All of this is rolling towards a way that I think people end up getting better care, access to information, at least in knowing when to go advocate or hire someone and what to do. All of those barriers are coming down. And so I think we'll see better health outcomes coming from this type of thing in the future, which would be amazing, right? Like that's the whole point. Like that's what we want to see happen.
Host
Sounds exciting. Healthier people living longer, making it cheaper, making it easier like that's the yeah.
Erika Warren
And giving them agency, you know, I think that's the other thing that also always feels lost too, is all of a sudden you wake up and you were used to managing your life and now it's you've lost all sense of control. Maybe that was sort of a fake sense of control in the first place, right? But you still have agency over what you're going to do about it. And that how do we give people agency without giving them?
Host
Sure, yeah.
Erika Warren
information first, like that's the bedrock. And so even, I always like to say is like people say like, the doctor makes you healthy. It's like, no, like the doctor is triage, right? Like no, who gives you health? Like health is what you eat. If you exercise what you do in your life, like doctors are like point in time, like look ins to say like, no, no, like don't do that or do more of this.

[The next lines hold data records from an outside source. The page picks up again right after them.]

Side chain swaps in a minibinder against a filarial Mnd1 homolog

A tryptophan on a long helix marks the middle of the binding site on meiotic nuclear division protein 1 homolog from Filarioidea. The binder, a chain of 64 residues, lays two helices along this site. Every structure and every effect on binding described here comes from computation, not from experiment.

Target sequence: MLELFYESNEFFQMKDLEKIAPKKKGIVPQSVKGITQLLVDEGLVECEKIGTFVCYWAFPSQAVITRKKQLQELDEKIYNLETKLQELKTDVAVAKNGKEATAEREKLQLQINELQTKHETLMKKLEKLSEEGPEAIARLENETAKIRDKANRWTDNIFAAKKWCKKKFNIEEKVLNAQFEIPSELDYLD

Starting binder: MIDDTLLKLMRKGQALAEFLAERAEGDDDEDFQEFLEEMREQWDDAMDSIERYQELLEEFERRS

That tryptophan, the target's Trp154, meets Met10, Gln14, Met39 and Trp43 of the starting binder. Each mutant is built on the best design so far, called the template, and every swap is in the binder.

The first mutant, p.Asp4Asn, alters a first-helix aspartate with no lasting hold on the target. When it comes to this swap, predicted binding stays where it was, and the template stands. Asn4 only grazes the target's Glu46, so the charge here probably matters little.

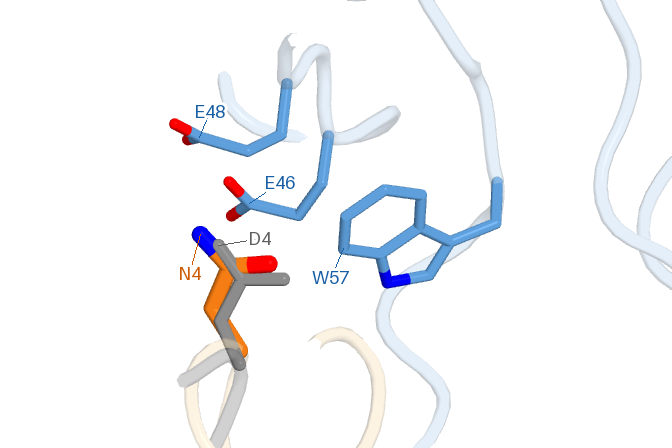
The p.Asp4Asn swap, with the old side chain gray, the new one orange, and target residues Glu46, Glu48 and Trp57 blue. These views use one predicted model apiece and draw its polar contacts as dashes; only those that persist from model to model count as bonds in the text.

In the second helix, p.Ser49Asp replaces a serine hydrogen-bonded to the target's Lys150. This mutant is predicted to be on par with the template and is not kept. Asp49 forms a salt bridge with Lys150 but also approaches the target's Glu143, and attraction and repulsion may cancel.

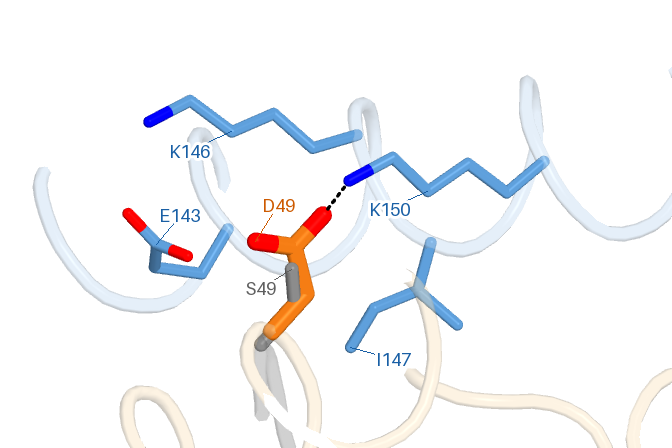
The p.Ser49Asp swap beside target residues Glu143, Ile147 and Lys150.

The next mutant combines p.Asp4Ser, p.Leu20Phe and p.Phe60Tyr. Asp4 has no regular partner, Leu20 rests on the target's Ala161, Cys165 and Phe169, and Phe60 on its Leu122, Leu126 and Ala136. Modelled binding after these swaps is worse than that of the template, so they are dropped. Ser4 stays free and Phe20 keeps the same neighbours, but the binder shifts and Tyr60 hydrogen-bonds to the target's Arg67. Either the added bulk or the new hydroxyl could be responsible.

they are triaging a system, but you are the one that's responsible for health. so again, I think tools like this can help people get more comfortable with that and talk about like, what are some of the trade-offs and what do they want their life to look like? And again, that agency that goes along with health.
Host
Is there anything we haven't covered that you'd want people to know about? mean, I think it was such an interesting conversation, Erica, about insightful med. I am curious to see, know, do you have a timeline in mind of anything or is it just open and come use it and see for yourself?
Erika Warren
Yeah, it's open, come use it. It's insightful. We have a fun play on words, right? So it's I-N-C-I-T-E-F-U-L med.com. So citations are part of the name. Free to use, free to create an account. We are, the other thing I didn't mention is it's language agnostic. So if English,
You're probably not listening to this if English isn't your first native language, but the tool doesn't care. We've seen, I think, 14 different languages. People ask questions, anonymous questions in 14 different languages. So again, when you talk about sort of like one thing people sometimes ask is like, is this just, does this help with standard barriers to care? Like, what about rural people? What about people that, you know, don't normally go to the doctor? It's like, yeah, man, like this.
this could do wonders all over the world. And some folks are finding it there as well. And so, yeah, I encourage people if they're curious to give it a try. We love to hear from folks. We're constantly trying to make it better based on their feedback and understand what other problems they struggle with when it comes to their health and think about ways that education technology may be able to help.
So yeah, if you try it, you can reach out to me. I'm at hello at insightfulmed.com. Love to hear from folks.
Host
And again, it's insightful. It's I N C I T E F U L E D dot com. Erica Warren. Thank you so much for being here today.
Erika Warren
Thanks, John. It was great to talk to you and reach out to the GNA community.